▸ **Instructions for the task**
Retype the lines below exactly, but only those from the line that has "R58E and F55G" through the line that has "## Round 5: L89E". Omit every picture.

(Provided data begins)

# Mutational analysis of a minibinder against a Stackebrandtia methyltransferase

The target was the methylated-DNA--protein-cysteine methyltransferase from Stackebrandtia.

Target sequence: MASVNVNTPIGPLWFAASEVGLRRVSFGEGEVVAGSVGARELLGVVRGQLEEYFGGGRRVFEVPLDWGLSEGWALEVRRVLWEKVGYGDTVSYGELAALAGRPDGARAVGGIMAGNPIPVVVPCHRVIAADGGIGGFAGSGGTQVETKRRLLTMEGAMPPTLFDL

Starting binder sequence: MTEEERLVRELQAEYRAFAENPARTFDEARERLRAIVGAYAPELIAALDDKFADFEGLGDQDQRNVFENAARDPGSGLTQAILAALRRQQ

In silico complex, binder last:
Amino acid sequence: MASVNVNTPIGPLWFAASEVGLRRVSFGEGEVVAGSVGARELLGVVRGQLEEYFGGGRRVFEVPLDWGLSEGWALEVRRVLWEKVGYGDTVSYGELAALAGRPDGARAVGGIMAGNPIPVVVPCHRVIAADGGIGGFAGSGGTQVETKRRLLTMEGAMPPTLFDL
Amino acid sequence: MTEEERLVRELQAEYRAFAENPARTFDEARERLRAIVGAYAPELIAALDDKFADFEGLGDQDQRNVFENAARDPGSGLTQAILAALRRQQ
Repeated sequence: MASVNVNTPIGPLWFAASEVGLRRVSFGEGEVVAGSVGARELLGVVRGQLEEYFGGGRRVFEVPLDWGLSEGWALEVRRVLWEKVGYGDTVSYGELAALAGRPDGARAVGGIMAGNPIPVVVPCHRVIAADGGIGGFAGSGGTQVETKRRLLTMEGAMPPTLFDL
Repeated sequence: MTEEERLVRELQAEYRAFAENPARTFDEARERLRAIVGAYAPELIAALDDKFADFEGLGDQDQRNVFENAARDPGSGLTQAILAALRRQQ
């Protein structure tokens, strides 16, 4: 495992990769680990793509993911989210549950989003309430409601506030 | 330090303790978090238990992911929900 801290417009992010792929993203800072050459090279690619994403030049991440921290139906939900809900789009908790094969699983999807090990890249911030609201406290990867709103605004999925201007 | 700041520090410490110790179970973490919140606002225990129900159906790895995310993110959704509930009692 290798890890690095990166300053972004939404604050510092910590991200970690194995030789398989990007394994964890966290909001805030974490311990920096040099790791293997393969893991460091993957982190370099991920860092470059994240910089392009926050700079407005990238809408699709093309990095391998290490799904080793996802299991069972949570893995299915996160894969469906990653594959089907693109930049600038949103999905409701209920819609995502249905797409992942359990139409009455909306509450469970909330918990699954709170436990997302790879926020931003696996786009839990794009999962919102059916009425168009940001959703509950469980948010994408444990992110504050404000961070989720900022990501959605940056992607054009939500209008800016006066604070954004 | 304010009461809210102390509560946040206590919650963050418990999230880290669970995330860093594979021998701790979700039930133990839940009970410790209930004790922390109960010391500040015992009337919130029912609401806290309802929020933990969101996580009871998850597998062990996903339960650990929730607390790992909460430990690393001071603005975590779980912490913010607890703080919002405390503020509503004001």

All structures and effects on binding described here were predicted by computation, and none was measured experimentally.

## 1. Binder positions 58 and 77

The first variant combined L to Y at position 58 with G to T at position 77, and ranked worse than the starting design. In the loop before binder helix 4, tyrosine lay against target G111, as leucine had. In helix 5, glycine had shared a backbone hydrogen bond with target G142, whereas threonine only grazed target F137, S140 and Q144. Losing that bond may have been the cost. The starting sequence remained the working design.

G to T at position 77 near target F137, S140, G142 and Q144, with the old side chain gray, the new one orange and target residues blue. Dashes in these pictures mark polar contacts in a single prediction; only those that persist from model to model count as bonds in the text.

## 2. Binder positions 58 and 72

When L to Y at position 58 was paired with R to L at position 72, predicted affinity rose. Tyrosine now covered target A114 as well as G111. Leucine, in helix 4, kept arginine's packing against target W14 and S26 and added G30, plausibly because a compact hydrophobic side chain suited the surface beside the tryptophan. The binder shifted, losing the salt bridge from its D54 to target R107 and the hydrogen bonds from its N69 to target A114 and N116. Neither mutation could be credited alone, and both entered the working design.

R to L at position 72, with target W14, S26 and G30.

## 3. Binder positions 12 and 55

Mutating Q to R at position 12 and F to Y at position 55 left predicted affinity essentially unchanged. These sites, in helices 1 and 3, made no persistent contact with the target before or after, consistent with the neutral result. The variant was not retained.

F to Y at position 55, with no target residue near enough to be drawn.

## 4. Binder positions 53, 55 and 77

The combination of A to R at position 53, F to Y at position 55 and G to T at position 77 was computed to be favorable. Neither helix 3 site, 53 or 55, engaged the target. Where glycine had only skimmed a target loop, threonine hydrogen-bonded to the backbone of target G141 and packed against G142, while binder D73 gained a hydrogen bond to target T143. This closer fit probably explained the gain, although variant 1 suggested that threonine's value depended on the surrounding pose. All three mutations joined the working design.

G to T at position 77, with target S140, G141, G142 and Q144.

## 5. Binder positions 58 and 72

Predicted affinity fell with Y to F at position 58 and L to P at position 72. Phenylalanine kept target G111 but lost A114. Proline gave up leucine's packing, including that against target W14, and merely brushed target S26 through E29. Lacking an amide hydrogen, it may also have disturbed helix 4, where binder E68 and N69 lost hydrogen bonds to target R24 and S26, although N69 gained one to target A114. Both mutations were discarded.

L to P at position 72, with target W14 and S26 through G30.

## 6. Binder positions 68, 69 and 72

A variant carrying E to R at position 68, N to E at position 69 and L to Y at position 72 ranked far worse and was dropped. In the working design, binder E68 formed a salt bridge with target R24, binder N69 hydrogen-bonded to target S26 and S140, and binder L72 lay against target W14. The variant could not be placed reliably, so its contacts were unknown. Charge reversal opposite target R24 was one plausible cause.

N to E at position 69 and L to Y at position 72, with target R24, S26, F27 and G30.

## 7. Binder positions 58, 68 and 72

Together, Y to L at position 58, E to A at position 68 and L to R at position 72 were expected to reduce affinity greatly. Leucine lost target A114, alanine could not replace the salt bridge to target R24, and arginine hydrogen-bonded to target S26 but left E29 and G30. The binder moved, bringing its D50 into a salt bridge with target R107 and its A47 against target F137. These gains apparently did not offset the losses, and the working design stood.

(Provided data ends)
(Provided data begins)

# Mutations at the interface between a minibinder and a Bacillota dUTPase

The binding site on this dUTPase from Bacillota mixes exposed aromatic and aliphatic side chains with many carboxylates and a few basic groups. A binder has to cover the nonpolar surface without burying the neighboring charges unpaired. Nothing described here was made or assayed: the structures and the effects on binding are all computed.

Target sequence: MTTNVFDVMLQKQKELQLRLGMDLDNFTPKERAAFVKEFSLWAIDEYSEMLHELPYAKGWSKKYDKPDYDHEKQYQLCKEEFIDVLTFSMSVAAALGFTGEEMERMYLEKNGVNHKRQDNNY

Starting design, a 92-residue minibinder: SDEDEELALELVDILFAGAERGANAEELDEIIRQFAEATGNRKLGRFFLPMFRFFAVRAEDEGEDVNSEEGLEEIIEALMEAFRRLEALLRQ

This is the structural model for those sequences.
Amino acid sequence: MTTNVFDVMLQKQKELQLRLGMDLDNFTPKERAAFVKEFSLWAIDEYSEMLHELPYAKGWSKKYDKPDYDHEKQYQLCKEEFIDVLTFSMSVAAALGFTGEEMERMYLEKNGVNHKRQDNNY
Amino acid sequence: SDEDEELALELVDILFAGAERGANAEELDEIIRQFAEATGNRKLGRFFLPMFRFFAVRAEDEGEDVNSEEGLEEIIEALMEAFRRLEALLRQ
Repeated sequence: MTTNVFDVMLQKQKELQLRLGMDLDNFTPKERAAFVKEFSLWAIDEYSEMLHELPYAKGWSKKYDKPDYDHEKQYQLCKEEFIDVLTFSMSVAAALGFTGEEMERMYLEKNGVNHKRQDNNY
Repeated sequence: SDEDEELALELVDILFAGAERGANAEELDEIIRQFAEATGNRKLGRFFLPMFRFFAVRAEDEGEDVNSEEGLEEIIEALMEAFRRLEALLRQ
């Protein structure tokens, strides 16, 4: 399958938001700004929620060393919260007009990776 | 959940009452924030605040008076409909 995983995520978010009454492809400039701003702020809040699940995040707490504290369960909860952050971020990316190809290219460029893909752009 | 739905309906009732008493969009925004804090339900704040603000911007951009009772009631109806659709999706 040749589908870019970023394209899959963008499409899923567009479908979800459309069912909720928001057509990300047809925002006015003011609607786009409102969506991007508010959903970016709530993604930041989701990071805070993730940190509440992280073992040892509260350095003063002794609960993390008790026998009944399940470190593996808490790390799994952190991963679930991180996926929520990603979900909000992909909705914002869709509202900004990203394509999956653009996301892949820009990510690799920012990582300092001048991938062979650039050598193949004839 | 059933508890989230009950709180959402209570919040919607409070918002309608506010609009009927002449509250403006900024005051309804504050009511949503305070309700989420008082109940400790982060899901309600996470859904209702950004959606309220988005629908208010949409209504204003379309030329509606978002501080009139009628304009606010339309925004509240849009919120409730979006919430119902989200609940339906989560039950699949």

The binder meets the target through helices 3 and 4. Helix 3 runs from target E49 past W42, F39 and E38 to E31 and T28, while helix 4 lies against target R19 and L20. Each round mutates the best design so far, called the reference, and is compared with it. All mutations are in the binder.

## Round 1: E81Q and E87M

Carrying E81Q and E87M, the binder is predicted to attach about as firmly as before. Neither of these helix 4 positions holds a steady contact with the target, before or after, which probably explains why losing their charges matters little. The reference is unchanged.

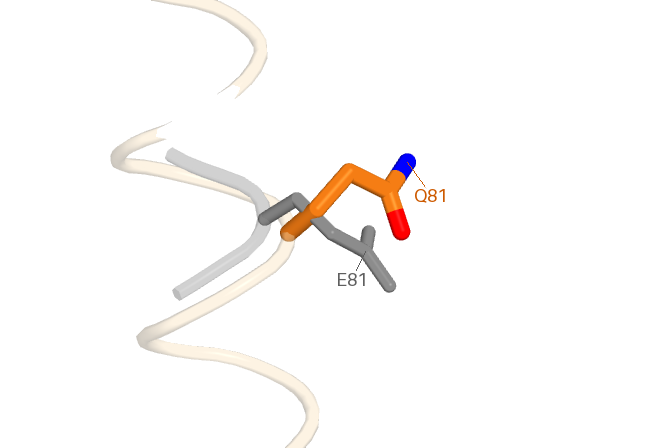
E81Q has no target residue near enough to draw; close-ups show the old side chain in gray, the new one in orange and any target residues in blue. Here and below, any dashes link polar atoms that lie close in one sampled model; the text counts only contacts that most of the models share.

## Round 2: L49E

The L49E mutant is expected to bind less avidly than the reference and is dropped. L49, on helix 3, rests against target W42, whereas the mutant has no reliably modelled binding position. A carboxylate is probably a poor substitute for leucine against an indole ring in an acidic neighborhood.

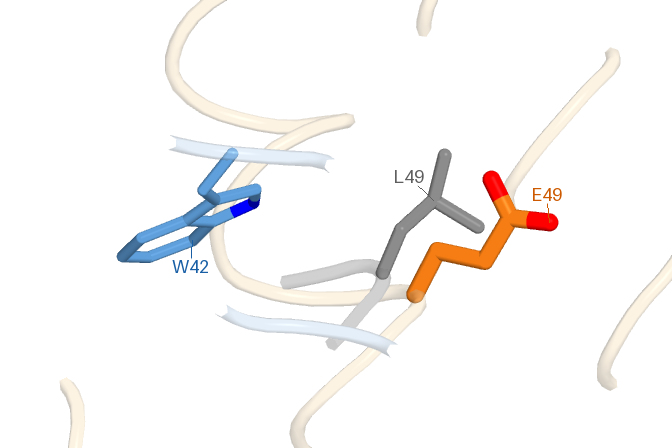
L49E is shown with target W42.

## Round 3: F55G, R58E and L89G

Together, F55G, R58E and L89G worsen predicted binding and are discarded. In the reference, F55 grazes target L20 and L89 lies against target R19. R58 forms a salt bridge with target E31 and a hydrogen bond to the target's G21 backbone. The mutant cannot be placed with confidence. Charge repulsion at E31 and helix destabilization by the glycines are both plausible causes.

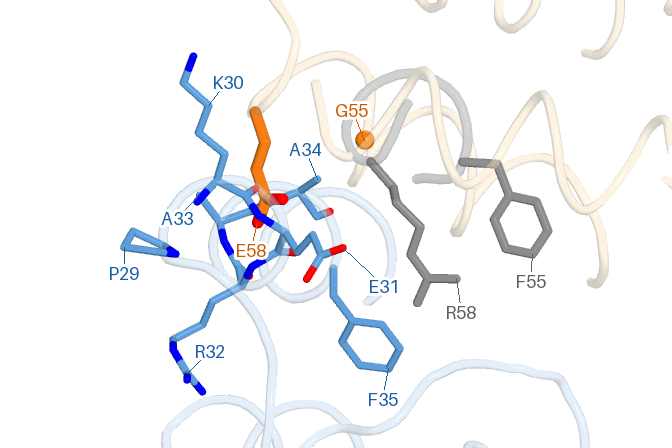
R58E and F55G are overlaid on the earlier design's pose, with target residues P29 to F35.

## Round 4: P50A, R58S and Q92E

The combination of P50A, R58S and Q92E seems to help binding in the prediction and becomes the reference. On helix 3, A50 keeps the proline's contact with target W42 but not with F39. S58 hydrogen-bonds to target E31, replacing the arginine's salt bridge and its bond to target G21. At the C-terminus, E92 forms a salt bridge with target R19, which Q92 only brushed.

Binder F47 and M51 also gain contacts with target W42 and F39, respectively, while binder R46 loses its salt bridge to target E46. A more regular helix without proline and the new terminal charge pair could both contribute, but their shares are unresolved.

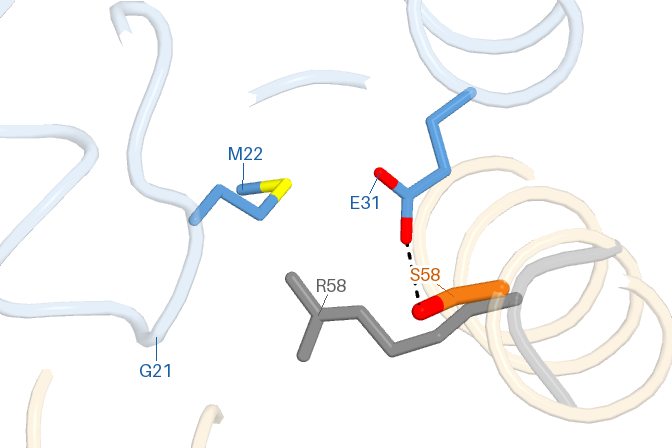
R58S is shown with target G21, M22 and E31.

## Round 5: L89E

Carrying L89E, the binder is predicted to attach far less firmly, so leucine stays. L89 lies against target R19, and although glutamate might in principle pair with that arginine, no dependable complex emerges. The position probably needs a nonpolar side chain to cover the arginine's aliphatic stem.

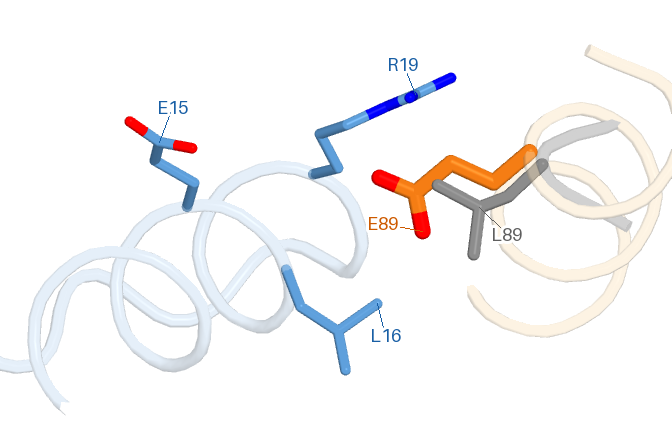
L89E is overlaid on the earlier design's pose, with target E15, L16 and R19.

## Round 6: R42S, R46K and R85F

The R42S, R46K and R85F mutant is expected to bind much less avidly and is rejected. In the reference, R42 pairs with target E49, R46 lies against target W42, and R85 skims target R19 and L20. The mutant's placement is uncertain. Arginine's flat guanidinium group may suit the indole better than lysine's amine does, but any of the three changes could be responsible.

(Provided data ends)

▸ **Written solution**
R58E and F55G are overlaid on the earlier design's pose, with target residues P29 to F35.

## Round 4: P50A, R58S and Q92E

The combination of P50A, R58S and Q92E seems to help binding in the prediction and becomes the reference. On helix 3, A50 keeps the proline's contact with target W42 but not with F39. S58 hydrogen-bonds to target E31, replacing the arginine's salt bridge and its bond to target G21. At the C-terminus, E92 forms a salt bridge with target R19, which Q92 only brushed.

Binder F47 and M51 also gain contacts with target W42 and F39, respectively, while binder R46 loses its salt bridge to target E46. A more regular helix without proline and the new terminal charge pair could both contribute, but their shares are unresolved.

R58S is shown with target G21, M22 and E31.

## Round 5: L89E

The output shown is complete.